無口で沈着冷静、そしてシャスターに絶対的忠誠を誓っている少女。



フェルドの町長

カリンの祖父。フェルドの町を取り仕切っている。

シャスターを用心棒として雇いながらも、実は西領主デニムと密約を結び、カリンの安全と引き換えにシャスターをデニムに差し出そうとしていた。

さらに、ある者と秘密の手紙のやり取りをしているようだが、星華によってシャスターに知られてしまう。

現在、シャスターによって、フェルドの町が滅ぼされてしまい、生死不明。



デニム

レーシング王国、西領土の領主。オイト国王の長男。

東領土の領主である次男のラウスとのことを嫌っている。

国王と同様、無慈悲で残虐な性格。

魔法使い(ウィザード)であり、魔法は国王から教わった。

シャスターのことを高く買っており、侍女のフローレをシャスターに下賜した。



エルマ

西領土の傭兵隊の隊長。

西領主デニムの命により、フェルドの町に攻め込んだ時、シャスターの強さを目の当たりにし、デニムに会わせるために西領土首都ノイラに連れて行く。

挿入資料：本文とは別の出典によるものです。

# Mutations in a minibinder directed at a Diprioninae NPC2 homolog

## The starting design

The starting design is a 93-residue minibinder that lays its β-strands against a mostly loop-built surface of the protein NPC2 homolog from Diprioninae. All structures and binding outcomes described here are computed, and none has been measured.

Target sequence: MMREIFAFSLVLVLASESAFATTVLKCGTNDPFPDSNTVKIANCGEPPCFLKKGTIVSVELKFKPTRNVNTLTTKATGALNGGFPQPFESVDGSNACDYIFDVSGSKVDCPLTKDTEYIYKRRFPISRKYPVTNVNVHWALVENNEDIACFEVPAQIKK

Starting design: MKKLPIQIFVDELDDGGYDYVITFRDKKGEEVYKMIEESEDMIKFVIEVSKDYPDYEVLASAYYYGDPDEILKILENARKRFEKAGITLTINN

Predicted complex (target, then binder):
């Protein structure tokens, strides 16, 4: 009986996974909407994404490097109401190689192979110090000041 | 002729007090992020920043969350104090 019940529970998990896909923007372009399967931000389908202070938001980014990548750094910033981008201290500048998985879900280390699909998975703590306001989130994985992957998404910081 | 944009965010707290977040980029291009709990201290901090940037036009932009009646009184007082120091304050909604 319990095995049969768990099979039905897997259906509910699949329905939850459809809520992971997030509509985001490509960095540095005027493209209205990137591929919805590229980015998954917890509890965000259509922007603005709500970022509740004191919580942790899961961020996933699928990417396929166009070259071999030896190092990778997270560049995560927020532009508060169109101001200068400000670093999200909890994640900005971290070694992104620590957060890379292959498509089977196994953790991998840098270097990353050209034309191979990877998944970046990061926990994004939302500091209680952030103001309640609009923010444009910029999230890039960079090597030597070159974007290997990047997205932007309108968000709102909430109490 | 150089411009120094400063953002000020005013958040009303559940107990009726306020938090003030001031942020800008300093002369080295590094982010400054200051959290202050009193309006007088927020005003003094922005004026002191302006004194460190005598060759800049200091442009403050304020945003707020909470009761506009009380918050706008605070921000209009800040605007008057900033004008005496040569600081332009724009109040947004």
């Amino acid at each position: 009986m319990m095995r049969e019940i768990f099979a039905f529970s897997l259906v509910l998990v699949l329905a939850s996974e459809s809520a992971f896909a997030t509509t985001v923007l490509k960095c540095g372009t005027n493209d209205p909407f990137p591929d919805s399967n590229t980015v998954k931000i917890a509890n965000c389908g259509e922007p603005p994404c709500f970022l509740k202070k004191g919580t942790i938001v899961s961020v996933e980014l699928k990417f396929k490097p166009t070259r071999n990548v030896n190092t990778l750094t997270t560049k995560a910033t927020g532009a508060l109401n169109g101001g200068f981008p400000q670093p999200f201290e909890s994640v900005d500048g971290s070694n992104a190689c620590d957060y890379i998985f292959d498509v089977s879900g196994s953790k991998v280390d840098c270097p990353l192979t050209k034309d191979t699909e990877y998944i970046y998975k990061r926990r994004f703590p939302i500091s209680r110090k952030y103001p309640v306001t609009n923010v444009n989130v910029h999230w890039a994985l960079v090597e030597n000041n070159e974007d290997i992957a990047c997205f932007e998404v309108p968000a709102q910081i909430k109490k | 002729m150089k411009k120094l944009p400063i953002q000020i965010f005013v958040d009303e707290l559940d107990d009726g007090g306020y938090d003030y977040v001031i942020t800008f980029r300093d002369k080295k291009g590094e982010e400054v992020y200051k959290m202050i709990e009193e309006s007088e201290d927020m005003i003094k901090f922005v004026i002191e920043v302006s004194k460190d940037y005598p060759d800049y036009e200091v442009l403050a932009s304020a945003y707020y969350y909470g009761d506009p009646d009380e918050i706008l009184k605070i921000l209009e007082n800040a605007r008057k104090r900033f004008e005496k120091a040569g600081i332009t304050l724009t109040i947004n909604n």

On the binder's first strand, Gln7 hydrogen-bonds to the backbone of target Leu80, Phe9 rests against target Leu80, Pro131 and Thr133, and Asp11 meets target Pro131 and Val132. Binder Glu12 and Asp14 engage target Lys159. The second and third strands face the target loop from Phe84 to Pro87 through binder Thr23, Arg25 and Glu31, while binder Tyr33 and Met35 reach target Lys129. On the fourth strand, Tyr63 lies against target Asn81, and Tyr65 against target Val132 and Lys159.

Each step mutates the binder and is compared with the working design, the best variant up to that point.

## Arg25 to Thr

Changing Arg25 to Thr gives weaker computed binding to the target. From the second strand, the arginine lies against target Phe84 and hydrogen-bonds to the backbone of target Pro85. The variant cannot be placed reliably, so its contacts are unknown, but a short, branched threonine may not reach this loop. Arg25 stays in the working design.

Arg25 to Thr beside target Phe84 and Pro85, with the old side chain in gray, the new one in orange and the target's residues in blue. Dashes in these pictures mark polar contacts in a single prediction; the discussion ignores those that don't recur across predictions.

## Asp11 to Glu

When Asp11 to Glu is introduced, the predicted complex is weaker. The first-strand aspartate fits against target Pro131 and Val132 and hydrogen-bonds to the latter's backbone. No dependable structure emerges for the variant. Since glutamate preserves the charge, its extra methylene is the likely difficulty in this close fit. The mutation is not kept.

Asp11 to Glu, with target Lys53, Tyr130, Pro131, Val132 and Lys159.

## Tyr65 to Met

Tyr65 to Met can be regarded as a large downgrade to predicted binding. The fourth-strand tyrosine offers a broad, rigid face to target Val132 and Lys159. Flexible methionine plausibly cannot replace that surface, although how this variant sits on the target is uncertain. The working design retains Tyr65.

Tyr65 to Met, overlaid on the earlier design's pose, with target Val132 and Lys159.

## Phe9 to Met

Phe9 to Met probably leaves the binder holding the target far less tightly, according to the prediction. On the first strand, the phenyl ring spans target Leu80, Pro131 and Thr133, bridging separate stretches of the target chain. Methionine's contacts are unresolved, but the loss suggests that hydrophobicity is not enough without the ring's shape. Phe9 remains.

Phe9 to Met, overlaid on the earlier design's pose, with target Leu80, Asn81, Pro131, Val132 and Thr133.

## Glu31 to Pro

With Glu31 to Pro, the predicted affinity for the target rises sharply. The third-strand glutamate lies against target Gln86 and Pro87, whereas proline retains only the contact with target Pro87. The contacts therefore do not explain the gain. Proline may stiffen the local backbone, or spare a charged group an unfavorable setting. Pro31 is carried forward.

シャスターのことが気になり、腹心のギダを使って行動を監視していた。



ギダ

エルマ傭兵隊長の腹心。職業は盗賊であり、シャスターの監視役を行う。



マルバス

西領土騎士団、前副騎士団長。

シャスターによって副騎士団長を解任されたが、騎士団の半数を占める「副騎士団長派閥」を束ねており、西領土騎士団を領民のための騎士団に変革しようとしている。



フーゴ

西領土騎士団の残り半数を占める「騎士団長派閥」を束ねており、自分たちの利益のためには領民を殺すことも厭わない残虐な人物。

シャスターによって西領土騎士団の「親衛隊」隊長に任命され、「副騎士団長派閥」以上の勢力を持つことになったが、シャスターに「騎士団長派閥」の全財産が奪われてしまい、シャスターをかなり憎んでいる。



フローレ

領主デニムの侍女のひとり。

食事中にデニムの不興を買い、殺されるところをシャスターの機転によって助けられる。